-- Record set follows --

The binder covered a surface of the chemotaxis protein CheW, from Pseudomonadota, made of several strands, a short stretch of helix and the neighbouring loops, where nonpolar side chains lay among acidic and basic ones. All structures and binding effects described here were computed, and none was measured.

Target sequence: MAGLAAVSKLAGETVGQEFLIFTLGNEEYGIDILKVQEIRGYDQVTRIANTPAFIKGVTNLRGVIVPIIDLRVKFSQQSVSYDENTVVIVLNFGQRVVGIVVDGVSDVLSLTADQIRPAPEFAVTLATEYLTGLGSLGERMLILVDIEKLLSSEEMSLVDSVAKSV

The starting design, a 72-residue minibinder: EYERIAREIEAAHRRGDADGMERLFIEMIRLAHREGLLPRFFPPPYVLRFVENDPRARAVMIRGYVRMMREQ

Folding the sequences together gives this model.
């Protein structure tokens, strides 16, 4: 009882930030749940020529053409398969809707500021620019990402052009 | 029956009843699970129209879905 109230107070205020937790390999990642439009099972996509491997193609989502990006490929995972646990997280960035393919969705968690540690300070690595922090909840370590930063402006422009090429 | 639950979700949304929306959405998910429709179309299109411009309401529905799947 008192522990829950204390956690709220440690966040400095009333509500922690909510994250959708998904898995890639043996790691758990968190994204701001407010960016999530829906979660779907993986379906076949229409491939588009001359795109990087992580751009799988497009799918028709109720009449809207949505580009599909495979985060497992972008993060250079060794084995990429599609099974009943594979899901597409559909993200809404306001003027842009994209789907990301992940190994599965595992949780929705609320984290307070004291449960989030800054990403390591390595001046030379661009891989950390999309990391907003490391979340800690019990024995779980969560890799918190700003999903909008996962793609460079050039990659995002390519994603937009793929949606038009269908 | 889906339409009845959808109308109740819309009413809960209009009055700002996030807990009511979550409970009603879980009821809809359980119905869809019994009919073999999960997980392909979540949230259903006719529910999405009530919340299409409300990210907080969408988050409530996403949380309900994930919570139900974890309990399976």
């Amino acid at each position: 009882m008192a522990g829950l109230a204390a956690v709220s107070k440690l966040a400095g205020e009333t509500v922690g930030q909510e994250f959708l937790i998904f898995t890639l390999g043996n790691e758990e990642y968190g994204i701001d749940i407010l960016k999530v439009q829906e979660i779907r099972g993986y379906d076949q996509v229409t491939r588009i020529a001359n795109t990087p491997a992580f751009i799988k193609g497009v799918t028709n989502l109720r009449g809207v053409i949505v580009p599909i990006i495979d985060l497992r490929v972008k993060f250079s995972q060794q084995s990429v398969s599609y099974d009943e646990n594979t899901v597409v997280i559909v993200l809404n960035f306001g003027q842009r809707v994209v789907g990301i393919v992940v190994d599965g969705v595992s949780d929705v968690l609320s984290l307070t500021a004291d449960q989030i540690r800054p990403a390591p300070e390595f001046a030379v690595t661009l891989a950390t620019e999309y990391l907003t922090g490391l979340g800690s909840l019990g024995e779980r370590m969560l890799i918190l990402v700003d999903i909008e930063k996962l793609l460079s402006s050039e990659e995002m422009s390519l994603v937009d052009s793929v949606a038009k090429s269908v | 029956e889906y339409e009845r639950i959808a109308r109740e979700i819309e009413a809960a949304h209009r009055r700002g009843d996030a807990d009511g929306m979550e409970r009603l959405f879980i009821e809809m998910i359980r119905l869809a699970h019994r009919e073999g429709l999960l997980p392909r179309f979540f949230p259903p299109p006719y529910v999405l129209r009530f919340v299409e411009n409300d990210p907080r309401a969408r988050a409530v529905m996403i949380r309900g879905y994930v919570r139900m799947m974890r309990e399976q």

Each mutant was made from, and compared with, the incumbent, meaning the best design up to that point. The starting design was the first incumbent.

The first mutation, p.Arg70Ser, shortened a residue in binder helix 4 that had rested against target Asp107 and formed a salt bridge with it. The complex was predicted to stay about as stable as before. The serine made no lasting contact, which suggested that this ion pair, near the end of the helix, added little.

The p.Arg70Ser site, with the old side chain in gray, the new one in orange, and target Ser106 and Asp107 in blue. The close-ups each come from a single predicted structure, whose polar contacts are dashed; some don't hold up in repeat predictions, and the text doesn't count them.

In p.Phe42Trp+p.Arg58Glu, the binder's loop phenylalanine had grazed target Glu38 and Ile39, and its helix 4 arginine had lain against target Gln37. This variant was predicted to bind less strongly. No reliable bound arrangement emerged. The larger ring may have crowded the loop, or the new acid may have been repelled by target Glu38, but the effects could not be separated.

-- Record set concluded --

» **Exercise details**: Beginning at the line above that contains "Each mutant was", return each line exactly through the line that contains "The p.Arg70Ser site, with", and no others.

» **Solution to this task**:
Each mutant was made from, and compared with, the incumbent, meaning the best design up to that point. The starting design was the first incumbent.

The first mutation, p.Arg70Ser, shortened a residue in binder helix 4 that had rested against target Asp107 and formed a salt bridge with it. The complex was predicted to stay about as stable as before. The serine made no lasting contact, which suggested that this ion pair, near the end of the helix, added little.

The p.Arg70Ser site, with the old side chain in gray, the new one in orange, and target Ser106 and Asp107 in blue. The close-ups each come from a single predicted structure, whose polar contacts are dashed; some don't hold up in repeat predictions, and the text doesn't count them.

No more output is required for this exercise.